After the fibers are tied together, they are inserted into the ferrule. The handle is then inserted into the ferrule, and pressed in so that the brush head is tight. The point where the brush head contacts the handle is the Heel. This is pressed together snuggly to avoid the bristle head coming loose, and is often lightly crimped, especially on flat brushes.

Finally, the ferrule is Crimped to the handle to ensure a solid contact. Different manufacturers may crimp more than once, to distribute the forces and ensure a longer lasting brush.

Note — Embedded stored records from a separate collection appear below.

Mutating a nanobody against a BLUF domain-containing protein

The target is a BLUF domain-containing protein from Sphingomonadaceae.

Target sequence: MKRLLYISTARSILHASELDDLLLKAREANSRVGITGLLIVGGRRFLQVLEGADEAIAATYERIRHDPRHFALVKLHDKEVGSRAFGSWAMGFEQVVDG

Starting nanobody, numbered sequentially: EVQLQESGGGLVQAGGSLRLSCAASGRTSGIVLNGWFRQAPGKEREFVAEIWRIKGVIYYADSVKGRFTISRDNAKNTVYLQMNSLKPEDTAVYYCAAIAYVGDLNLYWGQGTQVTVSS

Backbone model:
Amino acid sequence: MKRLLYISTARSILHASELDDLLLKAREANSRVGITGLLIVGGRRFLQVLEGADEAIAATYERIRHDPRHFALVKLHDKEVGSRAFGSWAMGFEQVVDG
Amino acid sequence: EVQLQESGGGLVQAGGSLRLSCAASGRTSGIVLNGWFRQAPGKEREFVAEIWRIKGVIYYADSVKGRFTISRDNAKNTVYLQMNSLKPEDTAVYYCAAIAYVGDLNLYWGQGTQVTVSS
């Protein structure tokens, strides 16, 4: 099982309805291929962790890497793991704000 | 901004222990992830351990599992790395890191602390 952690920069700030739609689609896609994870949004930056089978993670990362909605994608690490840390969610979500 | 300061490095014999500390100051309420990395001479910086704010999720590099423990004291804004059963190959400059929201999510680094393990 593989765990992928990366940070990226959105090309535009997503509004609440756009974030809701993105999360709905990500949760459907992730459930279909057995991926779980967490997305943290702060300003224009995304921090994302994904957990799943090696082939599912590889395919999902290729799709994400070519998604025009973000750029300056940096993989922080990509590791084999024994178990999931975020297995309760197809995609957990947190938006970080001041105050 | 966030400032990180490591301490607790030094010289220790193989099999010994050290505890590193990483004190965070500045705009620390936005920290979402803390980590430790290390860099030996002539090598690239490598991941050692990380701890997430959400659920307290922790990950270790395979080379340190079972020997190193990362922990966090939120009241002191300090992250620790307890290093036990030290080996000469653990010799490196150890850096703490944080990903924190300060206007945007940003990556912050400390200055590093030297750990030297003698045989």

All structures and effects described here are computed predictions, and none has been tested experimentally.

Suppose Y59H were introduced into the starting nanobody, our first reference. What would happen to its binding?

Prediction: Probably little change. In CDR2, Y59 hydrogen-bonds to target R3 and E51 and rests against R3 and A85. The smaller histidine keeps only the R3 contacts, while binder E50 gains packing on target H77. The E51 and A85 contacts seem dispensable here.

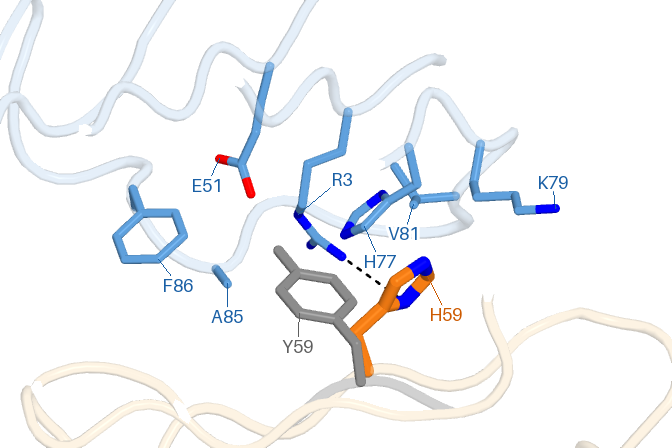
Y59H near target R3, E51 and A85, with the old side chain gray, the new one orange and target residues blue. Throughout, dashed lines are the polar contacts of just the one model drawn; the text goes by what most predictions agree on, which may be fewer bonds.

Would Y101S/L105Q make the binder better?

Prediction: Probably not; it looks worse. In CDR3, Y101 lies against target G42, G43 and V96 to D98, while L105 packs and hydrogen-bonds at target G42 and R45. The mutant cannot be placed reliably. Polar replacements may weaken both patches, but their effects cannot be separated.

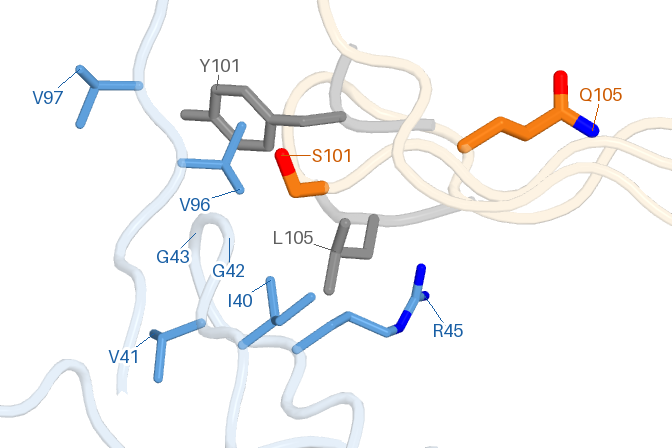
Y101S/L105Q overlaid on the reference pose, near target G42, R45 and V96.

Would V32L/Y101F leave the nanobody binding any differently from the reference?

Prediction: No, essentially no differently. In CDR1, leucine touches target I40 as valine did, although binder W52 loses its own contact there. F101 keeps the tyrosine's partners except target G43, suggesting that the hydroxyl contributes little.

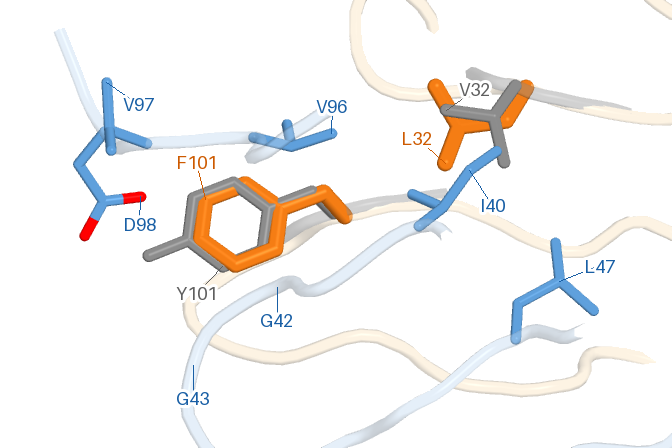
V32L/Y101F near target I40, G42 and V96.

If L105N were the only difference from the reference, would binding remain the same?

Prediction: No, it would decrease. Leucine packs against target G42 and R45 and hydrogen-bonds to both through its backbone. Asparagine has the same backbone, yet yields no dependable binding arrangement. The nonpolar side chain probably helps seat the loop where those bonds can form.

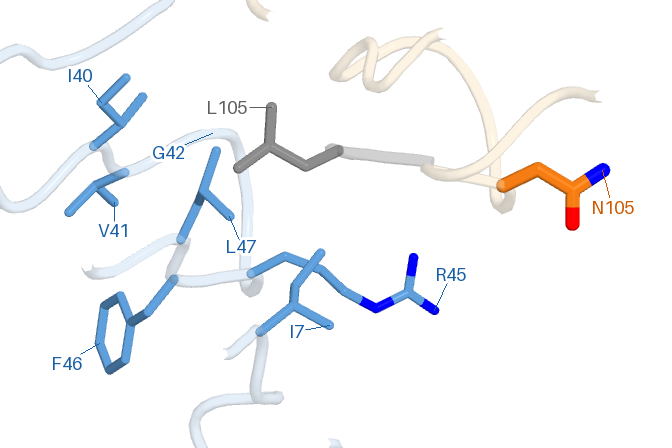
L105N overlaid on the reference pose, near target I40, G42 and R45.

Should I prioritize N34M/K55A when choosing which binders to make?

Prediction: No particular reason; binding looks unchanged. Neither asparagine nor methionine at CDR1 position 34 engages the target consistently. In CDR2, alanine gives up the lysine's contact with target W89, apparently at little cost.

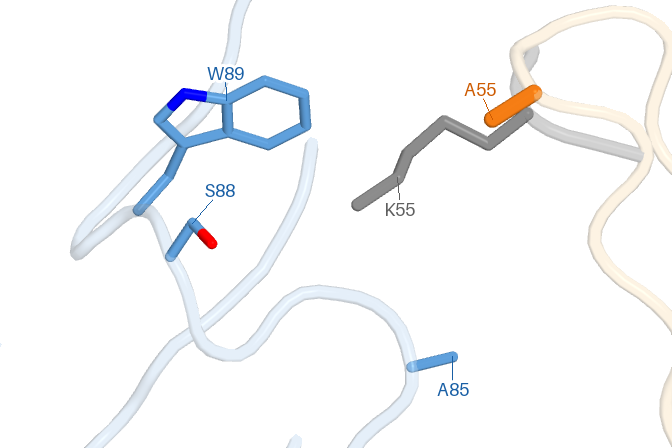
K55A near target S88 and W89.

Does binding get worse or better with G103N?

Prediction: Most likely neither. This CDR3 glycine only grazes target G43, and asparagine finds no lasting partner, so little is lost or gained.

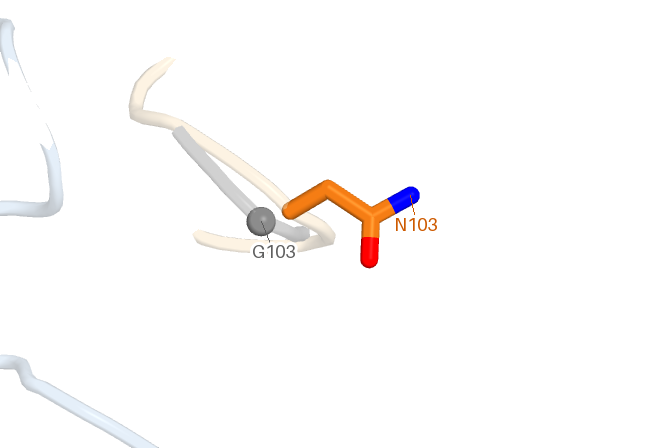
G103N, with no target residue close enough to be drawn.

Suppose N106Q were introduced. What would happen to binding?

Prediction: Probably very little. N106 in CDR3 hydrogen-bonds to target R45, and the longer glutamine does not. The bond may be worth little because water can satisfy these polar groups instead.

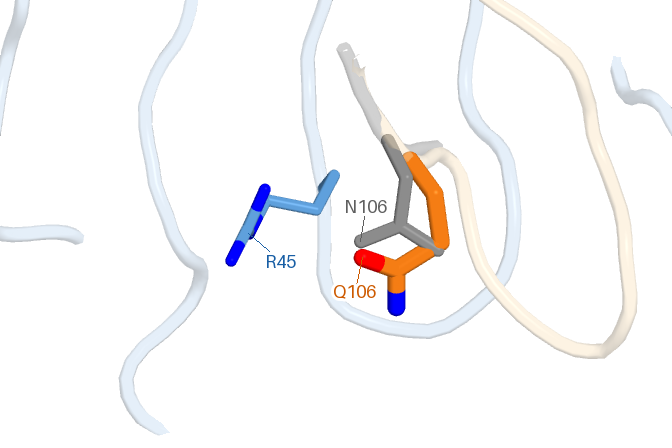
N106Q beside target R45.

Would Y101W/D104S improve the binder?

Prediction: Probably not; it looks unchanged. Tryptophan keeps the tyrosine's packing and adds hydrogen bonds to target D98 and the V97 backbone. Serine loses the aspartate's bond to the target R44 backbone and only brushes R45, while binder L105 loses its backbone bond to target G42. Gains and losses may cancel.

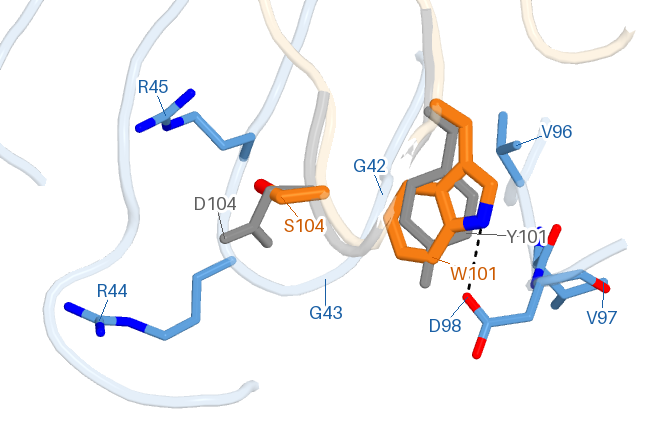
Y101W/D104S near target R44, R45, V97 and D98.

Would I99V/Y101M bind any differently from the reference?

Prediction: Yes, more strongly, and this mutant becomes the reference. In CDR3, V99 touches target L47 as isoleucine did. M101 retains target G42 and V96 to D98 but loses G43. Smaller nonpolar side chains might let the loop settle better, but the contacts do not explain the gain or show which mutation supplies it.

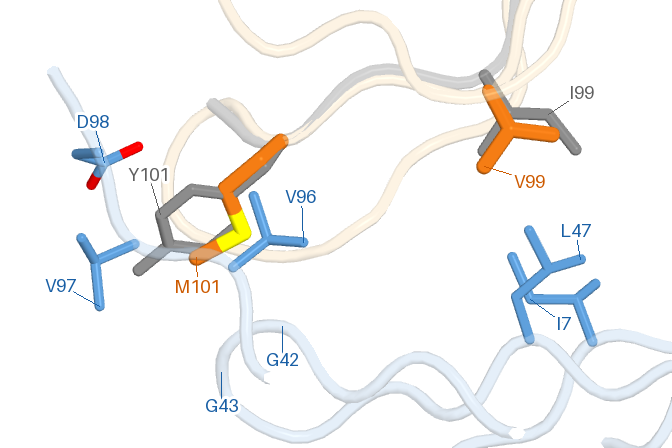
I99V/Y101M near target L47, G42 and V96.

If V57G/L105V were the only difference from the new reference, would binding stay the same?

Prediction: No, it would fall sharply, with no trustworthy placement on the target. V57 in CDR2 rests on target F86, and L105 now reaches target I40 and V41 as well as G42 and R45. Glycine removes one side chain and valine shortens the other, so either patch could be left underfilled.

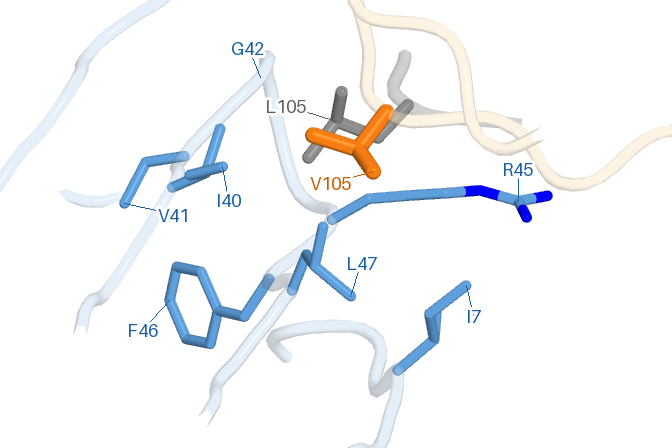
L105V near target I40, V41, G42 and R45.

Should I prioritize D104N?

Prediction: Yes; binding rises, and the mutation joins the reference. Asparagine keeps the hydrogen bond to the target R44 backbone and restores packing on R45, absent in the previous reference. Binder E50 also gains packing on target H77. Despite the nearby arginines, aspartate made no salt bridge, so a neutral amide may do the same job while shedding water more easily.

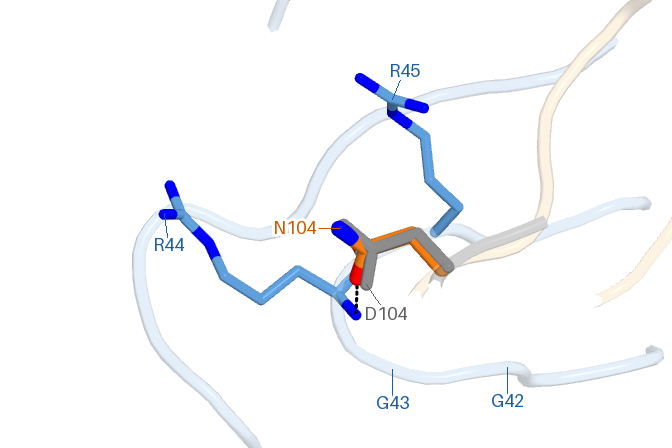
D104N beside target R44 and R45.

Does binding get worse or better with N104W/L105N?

When selecting brushes, the Bristle Head is the aspect of the brush which you will pay most attention to, and will vary depending on your painting task. The key to this is to determine the appropriate size of brush, and to understand how you will be using the brush for varying techniques. The factors you will look for are overall length and thickness. The longer the bristle, generally, the more paint you can load onto the brush, but the more difficult it becomes to control. The shorter the brush, the less paint you can load, but the easier it become to control. However, if you get too short, then the diameter of the brush may be larger than the length, and your brush no longer can be pointed. Ideally, you want a brush with a length not much more than 4 times longer than its diameter. This will give you decent control, and paint volume.

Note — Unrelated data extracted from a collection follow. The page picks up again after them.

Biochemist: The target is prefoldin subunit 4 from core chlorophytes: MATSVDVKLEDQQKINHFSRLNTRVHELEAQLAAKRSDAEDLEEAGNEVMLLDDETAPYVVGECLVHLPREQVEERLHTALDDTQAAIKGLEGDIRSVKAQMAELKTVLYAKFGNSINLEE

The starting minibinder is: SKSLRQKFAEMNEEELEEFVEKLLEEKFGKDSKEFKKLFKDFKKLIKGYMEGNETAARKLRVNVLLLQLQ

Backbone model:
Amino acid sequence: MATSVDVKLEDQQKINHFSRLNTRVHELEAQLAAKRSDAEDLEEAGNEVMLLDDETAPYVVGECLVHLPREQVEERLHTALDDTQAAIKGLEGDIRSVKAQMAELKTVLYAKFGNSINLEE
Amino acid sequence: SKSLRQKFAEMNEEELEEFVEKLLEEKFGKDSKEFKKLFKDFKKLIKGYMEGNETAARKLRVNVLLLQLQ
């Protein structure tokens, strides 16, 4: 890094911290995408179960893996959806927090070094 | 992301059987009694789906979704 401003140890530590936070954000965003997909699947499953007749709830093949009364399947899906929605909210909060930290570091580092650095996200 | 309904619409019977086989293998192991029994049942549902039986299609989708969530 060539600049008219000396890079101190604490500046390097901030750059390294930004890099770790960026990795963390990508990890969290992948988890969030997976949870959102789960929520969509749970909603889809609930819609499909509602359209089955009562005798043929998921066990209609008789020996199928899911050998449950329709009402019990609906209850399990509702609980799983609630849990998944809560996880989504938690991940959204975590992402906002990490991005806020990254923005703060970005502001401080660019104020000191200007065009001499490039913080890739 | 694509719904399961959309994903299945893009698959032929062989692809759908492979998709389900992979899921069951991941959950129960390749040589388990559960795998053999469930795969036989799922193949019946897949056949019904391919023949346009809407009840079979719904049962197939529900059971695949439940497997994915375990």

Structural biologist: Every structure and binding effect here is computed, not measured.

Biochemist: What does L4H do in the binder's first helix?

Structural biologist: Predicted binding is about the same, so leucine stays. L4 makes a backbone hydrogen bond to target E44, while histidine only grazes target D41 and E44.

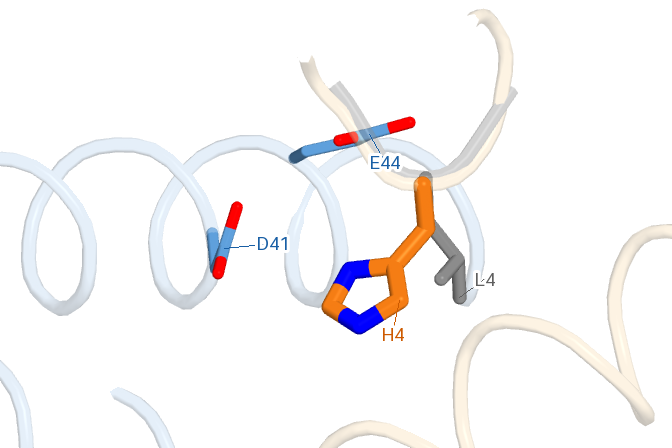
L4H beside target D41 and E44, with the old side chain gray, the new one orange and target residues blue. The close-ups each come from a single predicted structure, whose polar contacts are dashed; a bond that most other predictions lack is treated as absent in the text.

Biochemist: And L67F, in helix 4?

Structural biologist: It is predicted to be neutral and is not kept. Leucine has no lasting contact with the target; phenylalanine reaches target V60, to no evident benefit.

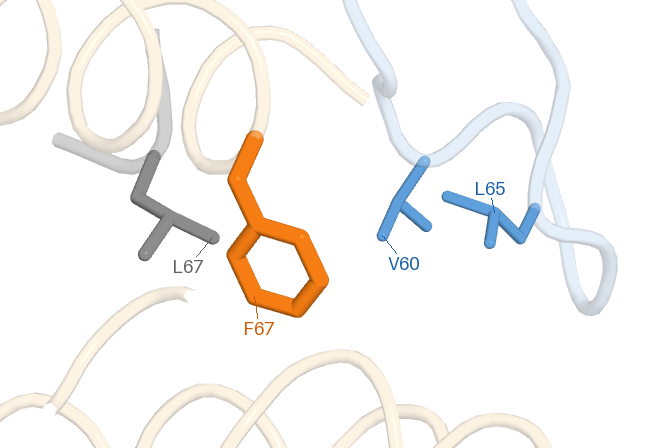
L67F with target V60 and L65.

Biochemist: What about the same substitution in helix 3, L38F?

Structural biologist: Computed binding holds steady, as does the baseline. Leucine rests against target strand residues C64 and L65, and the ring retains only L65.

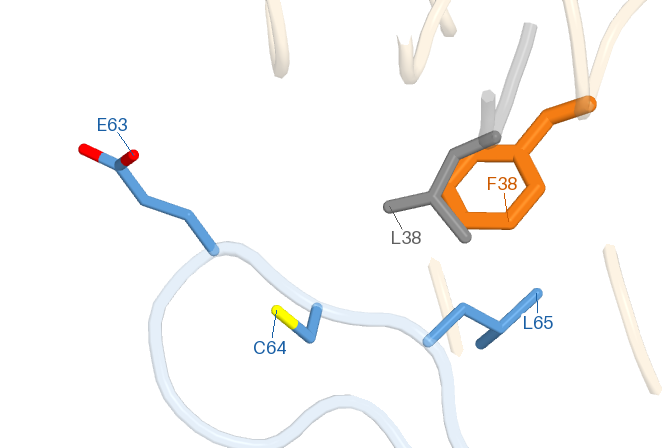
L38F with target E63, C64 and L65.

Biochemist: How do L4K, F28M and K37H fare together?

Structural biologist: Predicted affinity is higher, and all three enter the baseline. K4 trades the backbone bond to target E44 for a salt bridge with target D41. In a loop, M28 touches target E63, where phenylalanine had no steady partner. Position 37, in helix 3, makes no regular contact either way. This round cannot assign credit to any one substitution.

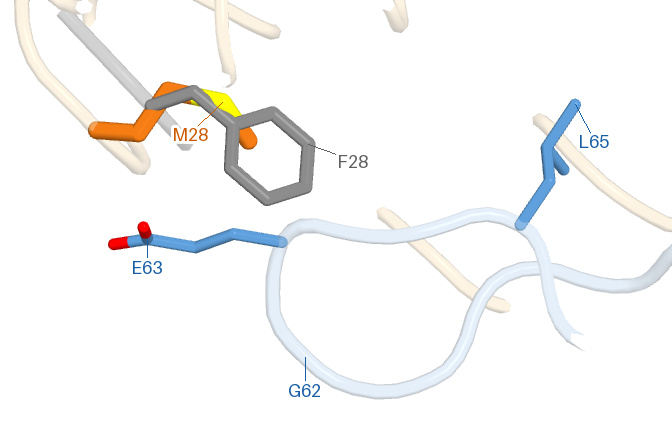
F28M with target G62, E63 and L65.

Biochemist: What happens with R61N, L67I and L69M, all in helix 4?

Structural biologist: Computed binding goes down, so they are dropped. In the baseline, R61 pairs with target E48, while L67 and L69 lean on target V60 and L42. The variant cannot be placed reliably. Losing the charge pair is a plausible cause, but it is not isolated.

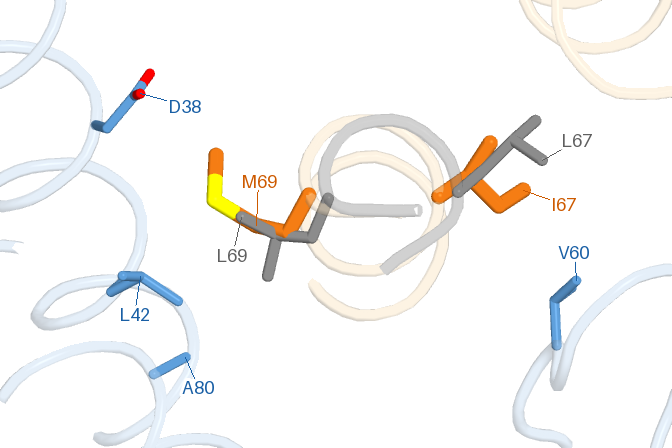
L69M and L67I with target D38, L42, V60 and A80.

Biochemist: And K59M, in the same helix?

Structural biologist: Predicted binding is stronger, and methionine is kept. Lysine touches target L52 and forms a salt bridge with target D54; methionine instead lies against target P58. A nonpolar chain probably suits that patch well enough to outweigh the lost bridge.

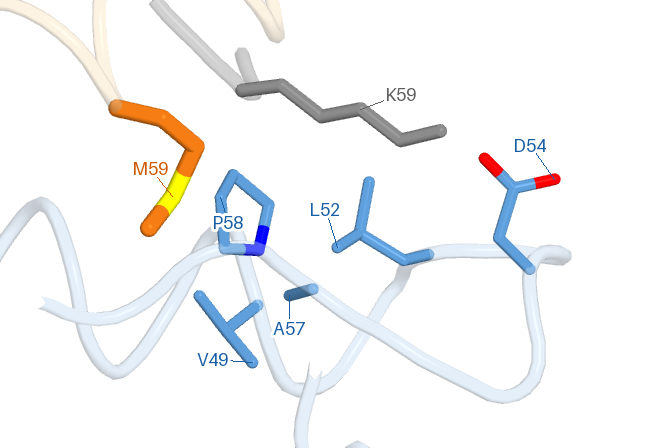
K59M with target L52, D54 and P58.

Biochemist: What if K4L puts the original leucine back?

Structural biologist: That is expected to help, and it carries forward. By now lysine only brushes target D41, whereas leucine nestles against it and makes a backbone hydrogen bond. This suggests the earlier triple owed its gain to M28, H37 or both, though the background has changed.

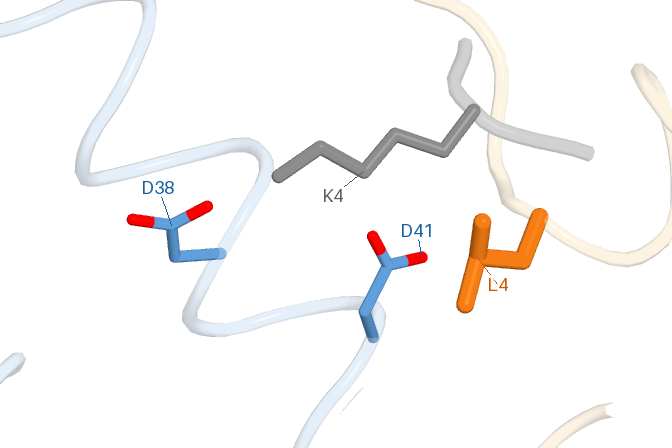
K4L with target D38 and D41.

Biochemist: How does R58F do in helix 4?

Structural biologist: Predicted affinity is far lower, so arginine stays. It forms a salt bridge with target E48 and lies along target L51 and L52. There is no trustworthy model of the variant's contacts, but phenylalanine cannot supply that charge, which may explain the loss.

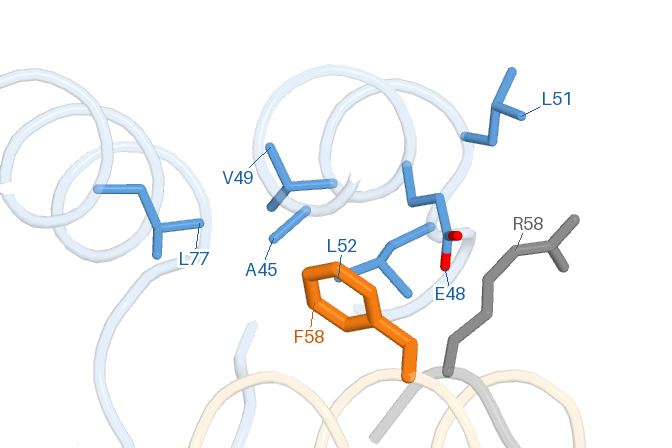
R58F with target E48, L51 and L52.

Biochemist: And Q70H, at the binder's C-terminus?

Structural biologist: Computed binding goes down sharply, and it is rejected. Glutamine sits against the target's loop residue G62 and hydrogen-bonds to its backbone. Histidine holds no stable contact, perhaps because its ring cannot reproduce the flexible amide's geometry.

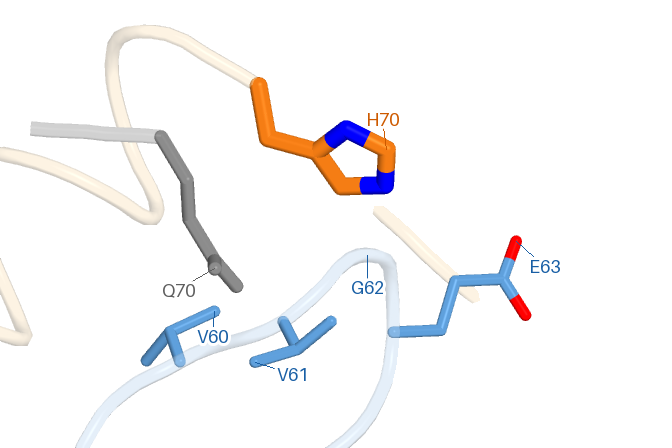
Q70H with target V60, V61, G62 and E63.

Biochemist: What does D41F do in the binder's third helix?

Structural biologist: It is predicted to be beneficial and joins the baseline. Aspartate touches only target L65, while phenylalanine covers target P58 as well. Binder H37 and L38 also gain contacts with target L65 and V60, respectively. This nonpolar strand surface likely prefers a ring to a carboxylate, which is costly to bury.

The aspects you normally will be looking at here are the Tip and the Belly.

Often called a Tip, Point, or Toe, (depending on the shape of the bristle head) this is generally the very end of the bristles. This can be used for creating fine point detail, stippled effects, sharp lines, etc. When selecting a brush, you should ensure the tip is well shaped. There should be no splayed or damaged bristles, or you will never be able to get a good result no matter how good your brush control. When selecting your brush, hold it as normal, and gently bend the bristles, as if you are doing a paint stroke. When the pressure is released, the bristles should bounce back, and the tip should return to normal, and not remain splayed.

Sometimes also called the Edge, the Belly of the brush is what holds the majority of the paint. A nice full and thick belly will allow you to hold more paint and water, and reduce the amount of times you need to load the brush. It will also be able to keep the paint on the brush wet longer, as you can hold more water or thinner. This portion of the brush can also be used for broad brush strokes, especially when base coating models or painting wide expanses, like on banners. A finer brush with a finer belly can also be used for making nice long flat strokes, and for hardline edge work, by running the belly sideways along the surface. So when choosing a brush, it's wise to have detail brushes with thinner bellies than if you are selecting large base coating brushes, but not too thin as to avoid the paint drying out too quickly.


This concludes the Anatomy of a Brush.

In future articles, I will refer to this terminology when describing techniques, so familiarize yourself with the terminology described above, and get comfortable with holding and manipulating a clean and dry brush.